Records for the task =>
---
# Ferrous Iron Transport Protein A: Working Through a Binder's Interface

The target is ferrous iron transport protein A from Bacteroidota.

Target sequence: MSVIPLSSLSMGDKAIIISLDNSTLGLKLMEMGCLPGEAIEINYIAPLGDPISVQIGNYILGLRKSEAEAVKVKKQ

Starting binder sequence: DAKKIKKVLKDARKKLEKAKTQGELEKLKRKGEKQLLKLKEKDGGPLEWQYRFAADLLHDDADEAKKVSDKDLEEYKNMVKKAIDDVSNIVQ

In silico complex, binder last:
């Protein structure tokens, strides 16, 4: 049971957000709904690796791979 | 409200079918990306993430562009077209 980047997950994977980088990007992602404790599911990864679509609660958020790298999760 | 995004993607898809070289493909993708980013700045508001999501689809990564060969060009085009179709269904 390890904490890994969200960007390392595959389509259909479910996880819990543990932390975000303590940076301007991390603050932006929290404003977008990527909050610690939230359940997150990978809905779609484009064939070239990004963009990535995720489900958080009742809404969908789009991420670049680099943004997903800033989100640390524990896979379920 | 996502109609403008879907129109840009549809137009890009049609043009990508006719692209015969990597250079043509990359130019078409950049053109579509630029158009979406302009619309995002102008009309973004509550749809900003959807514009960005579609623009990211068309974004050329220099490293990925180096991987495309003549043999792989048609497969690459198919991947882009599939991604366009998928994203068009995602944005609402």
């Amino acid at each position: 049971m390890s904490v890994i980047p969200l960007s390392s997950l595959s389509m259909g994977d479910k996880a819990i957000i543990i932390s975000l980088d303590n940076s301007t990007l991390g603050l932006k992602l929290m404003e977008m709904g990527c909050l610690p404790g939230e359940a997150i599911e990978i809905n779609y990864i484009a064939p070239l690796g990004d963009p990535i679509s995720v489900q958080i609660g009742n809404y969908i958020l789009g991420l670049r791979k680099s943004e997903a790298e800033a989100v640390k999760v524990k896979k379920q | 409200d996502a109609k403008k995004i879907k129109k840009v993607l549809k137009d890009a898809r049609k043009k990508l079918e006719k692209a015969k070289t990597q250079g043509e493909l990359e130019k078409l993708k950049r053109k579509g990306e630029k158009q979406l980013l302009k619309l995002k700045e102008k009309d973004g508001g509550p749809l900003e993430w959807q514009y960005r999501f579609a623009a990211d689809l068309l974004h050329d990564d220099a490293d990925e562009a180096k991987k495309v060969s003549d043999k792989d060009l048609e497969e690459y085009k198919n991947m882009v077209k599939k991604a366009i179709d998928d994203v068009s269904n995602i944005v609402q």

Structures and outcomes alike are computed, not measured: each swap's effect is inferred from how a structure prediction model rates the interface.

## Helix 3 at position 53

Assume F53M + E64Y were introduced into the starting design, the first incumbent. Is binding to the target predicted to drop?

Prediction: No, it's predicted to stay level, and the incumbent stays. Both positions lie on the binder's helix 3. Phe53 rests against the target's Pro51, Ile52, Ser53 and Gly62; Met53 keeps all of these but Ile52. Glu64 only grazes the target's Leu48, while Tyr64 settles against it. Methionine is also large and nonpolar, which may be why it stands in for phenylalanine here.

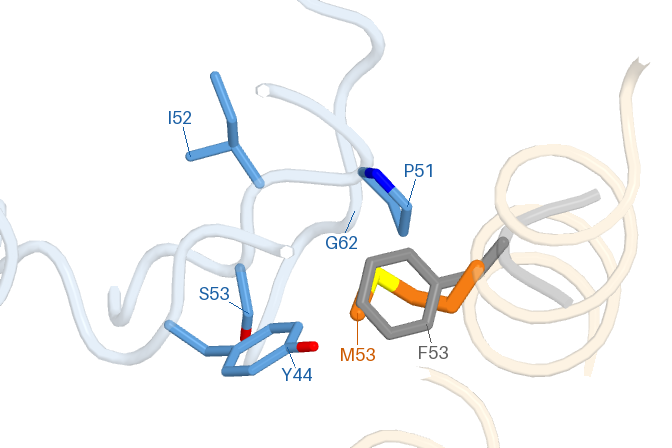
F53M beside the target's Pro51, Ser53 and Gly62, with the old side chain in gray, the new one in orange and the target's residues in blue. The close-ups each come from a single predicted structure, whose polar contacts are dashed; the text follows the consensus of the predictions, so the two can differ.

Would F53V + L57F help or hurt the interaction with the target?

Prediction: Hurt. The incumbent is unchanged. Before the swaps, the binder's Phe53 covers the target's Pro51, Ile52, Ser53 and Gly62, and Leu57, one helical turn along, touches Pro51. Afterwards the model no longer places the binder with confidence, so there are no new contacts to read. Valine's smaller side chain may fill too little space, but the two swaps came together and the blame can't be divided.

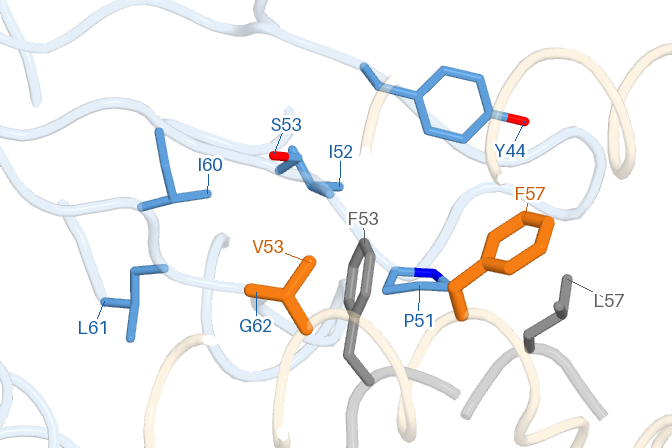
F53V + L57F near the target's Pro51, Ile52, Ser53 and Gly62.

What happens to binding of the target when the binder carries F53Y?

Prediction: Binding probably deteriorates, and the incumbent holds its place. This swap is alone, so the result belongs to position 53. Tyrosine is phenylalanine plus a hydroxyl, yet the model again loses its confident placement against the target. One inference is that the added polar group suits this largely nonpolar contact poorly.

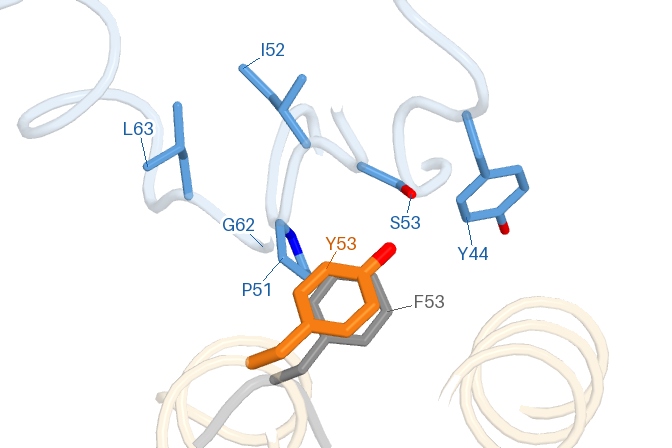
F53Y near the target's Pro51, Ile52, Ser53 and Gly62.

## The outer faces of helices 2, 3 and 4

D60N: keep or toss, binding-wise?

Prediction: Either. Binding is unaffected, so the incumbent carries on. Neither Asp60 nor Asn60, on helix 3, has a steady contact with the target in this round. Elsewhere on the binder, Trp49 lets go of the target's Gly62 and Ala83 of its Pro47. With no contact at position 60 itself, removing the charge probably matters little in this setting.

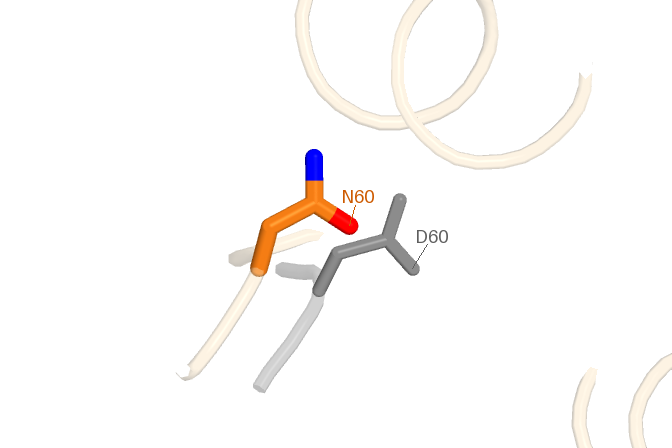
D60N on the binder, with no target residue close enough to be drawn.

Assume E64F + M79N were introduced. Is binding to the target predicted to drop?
---
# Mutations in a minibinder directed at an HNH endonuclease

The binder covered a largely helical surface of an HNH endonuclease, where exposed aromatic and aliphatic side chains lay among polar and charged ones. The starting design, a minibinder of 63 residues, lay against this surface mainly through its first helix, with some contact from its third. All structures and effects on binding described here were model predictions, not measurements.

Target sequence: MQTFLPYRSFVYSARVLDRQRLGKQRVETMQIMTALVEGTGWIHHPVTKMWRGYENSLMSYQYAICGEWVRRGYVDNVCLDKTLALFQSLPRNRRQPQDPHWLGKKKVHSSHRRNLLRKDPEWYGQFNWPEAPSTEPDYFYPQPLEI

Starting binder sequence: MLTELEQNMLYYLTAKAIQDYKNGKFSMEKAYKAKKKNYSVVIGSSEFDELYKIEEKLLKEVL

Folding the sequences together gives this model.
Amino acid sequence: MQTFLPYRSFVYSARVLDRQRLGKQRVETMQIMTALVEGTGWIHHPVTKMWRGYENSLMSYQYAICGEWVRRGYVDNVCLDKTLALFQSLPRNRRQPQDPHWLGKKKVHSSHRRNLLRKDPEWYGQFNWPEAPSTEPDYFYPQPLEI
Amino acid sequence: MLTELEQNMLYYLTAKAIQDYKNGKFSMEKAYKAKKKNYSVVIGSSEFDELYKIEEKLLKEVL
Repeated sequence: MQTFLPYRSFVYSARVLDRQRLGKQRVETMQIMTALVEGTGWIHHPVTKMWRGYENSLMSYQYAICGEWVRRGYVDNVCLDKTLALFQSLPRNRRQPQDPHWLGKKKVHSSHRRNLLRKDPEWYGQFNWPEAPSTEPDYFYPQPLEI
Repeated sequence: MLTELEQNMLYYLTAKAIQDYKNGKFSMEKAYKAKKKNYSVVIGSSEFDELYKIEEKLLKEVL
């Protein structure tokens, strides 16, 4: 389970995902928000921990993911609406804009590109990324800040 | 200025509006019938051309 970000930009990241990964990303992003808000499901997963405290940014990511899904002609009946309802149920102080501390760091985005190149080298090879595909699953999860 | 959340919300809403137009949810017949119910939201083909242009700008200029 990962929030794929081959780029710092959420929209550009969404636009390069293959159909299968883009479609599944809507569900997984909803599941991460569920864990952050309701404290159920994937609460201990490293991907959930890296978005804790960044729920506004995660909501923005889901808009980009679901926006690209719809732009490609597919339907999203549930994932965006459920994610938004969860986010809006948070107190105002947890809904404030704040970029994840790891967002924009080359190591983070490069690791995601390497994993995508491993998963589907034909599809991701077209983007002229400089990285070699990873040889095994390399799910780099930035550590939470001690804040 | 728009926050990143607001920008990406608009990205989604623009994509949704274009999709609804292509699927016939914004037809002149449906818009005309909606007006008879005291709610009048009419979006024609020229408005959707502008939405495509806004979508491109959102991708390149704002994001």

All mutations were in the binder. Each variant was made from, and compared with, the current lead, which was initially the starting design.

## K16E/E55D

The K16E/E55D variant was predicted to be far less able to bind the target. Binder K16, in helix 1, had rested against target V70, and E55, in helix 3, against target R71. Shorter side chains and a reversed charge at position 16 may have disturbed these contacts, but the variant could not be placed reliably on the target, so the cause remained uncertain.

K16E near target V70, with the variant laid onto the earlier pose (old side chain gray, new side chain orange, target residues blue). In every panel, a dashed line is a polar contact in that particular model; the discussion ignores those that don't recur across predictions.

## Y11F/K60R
---
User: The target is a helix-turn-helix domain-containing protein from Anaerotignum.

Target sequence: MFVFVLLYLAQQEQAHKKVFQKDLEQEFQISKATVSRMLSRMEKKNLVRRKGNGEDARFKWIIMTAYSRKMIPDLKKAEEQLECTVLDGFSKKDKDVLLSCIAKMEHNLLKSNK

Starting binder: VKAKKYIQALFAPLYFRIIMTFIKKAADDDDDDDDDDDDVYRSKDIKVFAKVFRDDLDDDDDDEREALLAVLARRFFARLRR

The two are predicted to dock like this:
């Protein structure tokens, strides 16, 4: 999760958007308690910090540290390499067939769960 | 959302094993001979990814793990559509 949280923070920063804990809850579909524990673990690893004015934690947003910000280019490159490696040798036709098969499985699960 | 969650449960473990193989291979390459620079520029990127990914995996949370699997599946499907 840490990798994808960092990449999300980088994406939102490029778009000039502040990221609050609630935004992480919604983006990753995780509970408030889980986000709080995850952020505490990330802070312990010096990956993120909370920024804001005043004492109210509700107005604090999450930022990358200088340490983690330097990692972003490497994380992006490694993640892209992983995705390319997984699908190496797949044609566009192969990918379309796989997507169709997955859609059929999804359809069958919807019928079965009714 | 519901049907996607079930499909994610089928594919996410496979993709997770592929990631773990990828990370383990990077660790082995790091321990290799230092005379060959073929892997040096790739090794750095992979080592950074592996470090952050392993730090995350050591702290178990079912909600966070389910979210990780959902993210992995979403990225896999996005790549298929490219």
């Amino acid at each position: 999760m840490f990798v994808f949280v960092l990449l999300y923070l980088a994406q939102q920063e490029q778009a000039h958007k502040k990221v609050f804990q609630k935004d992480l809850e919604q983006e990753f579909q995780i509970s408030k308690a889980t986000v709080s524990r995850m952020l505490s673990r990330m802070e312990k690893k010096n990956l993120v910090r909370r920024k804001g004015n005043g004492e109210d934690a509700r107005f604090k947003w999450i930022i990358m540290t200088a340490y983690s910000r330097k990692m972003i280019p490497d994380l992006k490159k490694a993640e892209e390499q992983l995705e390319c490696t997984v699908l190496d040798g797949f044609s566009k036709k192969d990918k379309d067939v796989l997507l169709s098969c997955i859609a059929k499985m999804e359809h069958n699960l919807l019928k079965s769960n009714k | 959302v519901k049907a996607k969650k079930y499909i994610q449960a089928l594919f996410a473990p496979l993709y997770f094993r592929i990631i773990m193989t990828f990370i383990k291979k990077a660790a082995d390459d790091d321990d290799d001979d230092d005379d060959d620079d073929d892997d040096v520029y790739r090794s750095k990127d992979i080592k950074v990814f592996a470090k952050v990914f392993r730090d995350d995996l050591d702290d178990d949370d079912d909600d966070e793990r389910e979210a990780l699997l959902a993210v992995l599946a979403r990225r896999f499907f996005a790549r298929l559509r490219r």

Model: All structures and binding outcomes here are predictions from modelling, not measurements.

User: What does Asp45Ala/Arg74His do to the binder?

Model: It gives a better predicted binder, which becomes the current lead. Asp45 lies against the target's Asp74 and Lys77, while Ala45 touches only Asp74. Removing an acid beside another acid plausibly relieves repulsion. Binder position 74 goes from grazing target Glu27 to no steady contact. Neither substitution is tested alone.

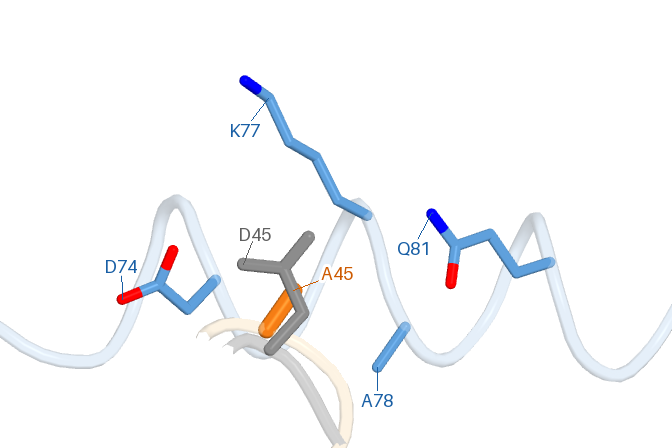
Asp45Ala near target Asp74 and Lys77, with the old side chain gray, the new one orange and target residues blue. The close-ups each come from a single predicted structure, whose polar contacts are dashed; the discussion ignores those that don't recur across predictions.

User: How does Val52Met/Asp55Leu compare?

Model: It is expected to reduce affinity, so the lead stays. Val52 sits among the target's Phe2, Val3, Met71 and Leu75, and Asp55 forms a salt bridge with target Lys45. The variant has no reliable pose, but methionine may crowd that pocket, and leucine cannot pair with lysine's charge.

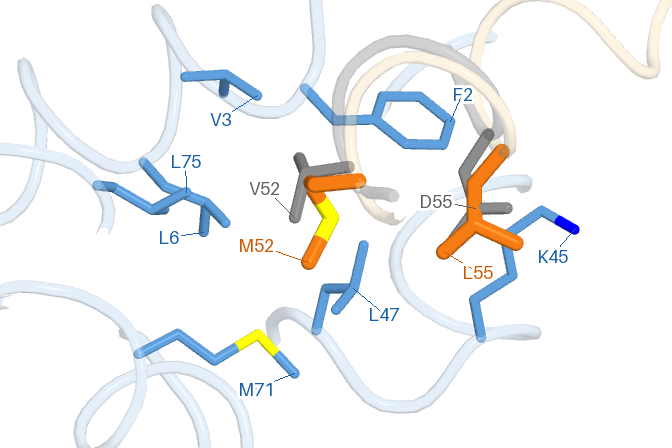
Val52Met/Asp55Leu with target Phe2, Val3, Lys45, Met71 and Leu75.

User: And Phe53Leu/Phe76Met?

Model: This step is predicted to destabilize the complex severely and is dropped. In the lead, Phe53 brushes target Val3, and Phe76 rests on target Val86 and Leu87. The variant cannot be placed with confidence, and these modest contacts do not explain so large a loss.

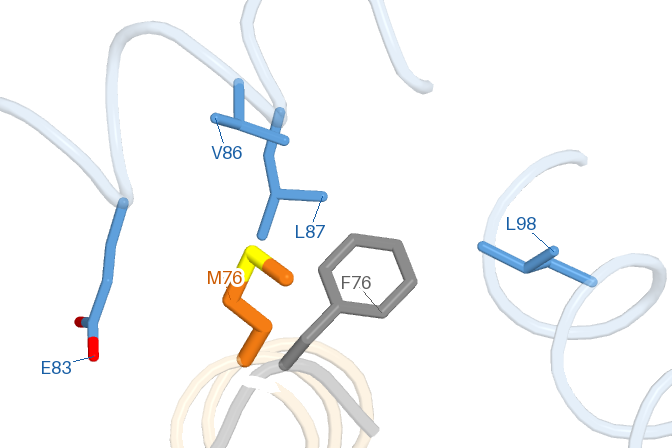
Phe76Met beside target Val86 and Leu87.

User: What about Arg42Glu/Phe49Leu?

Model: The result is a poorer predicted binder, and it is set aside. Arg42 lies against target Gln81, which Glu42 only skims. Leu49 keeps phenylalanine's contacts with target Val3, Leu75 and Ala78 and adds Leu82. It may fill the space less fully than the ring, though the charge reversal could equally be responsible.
---
The problem => Among the entries above, copy exactly the stretch from the line holding "Prediction: Binding probably" through the line holding "Assume E64F +", leaving out any pictures.

Written solution =>
Prediction: Binding probably deteriorates, and the incumbent holds its place. This swap is alone, so the result belongs to position 53. Tyrosine is phenylalanine plus a hydroxyl, yet the model again loses its confident placement against the target. One inference is that the added polar group suits this largely nonpolar contact poorly.

F53Y near the target's Pro51, Ile52, Ser53 and Gly62.

## The outer faces of helices 2, 3 and 4

D60N: keep or toss, binding-wise?

Prediction: Either. Binding is unaffected, so the incumbent carries on. Neither Asp60 nor Asn60, on helix 3, has a steady contact with the target in this round. Elsewhere on the binder, Trp49 lets go of the target's Gly62 and Ala83 of its Pro47. With no contact at position 60 itself, removing the charge probably matters little in this setting.

D60N on the binder, with no target residue close enough to be drawn.

Assume E64F + M79N were introduced. Is binding to the target predicted to drop?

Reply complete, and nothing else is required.